Source: Tencent Research Institute
Author: WeCityX
Content from: Tencent Research Institute & The Paper Research Institute & Long Ying Research Group, School of Architecture, Tsinghua University
Designing the cities of the future and enabling them to grow requires thinking about and understanding cities. We interviewed many of the leading thinkers and practitioners of the big questions about cities.
Technology needs to work for people. Scientific urban governance needs to be established on the basis of having enough data and a full understanding of the situation to better comply with the corresponding scientific and professional laws. It also needs to have forward-looking and leading thinking, and be able to Dial things into a healthy development track. The former point is what artificial intelligence machines are good at; but to achieve the latter point, it is necessary to rely on people to exert their own initiative in uncertain situations.
How to judge the current situation? Do you follow the direction indicated by the data, or do you rely on people to take the initiative to make decisions? Not only urban systems will encounter such propositions, people will face such important moments in their lives, and they may rely more on some kind of spontaneous instinct to make decisions. But the response of the urban system still depends on the existing mechanism, so it needs to be prepared before then. This may also be considered part of the emergency response.
Decision-making at critical moments
**Humans and machines have their own advantages, and in turn, they also have their own limitations. **In Chen Qiufan's view, the most fundamental problem of human decision-making is not that they cannot obtain comprehensive information, but that they are constrained by the limitations of their own consciousness. There may be many paths in front of us, but we can only see a very limited few - it may be the balance of interests, political conflicts, or historical burdens. It is very difficult to go beyond these limitations in consciousness.

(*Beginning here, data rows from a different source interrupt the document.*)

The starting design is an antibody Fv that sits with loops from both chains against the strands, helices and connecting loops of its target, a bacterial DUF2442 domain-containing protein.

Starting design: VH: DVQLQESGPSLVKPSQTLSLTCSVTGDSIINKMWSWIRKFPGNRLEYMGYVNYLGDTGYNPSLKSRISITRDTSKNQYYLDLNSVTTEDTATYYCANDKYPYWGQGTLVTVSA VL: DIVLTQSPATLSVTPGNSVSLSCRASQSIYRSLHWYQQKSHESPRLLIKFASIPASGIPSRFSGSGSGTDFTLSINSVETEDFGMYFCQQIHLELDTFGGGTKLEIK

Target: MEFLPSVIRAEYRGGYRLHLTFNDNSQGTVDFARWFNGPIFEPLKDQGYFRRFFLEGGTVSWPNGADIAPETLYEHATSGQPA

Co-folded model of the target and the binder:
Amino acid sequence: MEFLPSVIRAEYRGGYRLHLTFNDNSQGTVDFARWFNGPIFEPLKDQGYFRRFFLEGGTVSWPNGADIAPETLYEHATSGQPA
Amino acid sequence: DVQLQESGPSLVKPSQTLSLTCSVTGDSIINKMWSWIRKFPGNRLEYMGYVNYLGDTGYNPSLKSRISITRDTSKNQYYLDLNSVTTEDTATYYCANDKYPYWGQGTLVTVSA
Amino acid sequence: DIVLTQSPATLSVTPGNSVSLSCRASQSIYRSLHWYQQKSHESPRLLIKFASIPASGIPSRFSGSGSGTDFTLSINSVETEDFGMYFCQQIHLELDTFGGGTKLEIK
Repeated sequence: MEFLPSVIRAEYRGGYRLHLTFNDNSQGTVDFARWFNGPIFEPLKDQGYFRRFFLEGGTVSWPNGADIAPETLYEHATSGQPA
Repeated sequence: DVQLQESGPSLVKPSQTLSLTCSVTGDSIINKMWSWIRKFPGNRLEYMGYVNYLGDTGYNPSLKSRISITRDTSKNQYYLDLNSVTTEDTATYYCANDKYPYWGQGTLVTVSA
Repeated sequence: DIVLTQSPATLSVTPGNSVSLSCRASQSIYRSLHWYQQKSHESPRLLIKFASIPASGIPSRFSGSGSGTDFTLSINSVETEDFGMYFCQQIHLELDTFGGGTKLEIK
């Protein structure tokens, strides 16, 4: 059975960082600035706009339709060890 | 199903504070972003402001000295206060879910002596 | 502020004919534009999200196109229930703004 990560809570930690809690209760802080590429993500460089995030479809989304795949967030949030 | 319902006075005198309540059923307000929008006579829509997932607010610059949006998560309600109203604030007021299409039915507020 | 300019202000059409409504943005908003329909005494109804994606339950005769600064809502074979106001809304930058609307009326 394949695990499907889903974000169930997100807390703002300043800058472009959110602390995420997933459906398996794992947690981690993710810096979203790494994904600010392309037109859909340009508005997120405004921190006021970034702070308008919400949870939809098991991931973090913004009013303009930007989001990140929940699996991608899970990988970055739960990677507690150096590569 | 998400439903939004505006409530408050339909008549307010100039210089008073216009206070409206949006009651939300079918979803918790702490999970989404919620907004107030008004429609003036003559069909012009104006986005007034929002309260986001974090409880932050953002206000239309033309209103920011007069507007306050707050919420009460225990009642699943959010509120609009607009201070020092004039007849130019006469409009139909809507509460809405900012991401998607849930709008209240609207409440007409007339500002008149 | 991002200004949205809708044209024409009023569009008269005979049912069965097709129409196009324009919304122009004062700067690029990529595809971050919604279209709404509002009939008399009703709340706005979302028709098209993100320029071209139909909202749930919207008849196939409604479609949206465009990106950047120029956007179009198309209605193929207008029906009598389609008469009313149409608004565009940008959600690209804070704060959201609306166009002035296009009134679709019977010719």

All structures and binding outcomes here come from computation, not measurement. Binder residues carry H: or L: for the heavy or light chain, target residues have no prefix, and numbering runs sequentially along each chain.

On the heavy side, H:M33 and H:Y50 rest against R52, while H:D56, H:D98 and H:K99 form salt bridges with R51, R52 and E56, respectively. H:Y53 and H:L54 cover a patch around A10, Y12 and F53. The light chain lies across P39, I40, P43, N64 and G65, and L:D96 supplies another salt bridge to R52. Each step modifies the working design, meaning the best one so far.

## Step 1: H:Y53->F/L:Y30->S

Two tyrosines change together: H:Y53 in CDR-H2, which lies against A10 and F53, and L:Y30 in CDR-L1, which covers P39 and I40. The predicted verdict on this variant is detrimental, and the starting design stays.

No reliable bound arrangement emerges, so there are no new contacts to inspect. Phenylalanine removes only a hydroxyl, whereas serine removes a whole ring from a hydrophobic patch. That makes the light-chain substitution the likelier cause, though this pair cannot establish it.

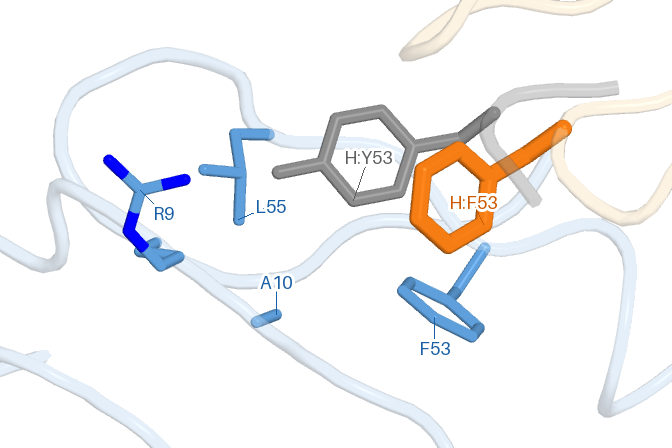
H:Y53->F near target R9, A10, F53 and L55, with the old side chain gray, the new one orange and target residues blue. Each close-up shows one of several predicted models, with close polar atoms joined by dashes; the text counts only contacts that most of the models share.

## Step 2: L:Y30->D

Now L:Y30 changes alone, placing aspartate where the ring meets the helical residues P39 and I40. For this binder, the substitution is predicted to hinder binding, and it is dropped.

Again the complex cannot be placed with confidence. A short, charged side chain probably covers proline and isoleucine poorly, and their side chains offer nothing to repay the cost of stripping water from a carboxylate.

Chen Qiufan said that the military departments of some countries have also had many discussions on such scenarios. For example, when drones perform military operations, they will use a lot of technical assistance, such as matching computer vision data, to determine whether it is an object that needs to be attacked. However, if the corresponding technology is used in weapons of mass destruction, the potential risk of accidental injury will become very large. It is equivalent to handing over the lives of many people to the hands of machines. Therefore, there is a principle of "keep human in the loop", that is, when deciding whether to execute the attack command in the final stage, someone needs to make a decision.
In contrast, in less urgent and important daily life scenes, people need to retreat relatively, and machines have to play a greater role. Because machines are better at reading data and recognizing patterns. At this time, the role of people is equivalent to gatekeeping procedural justice.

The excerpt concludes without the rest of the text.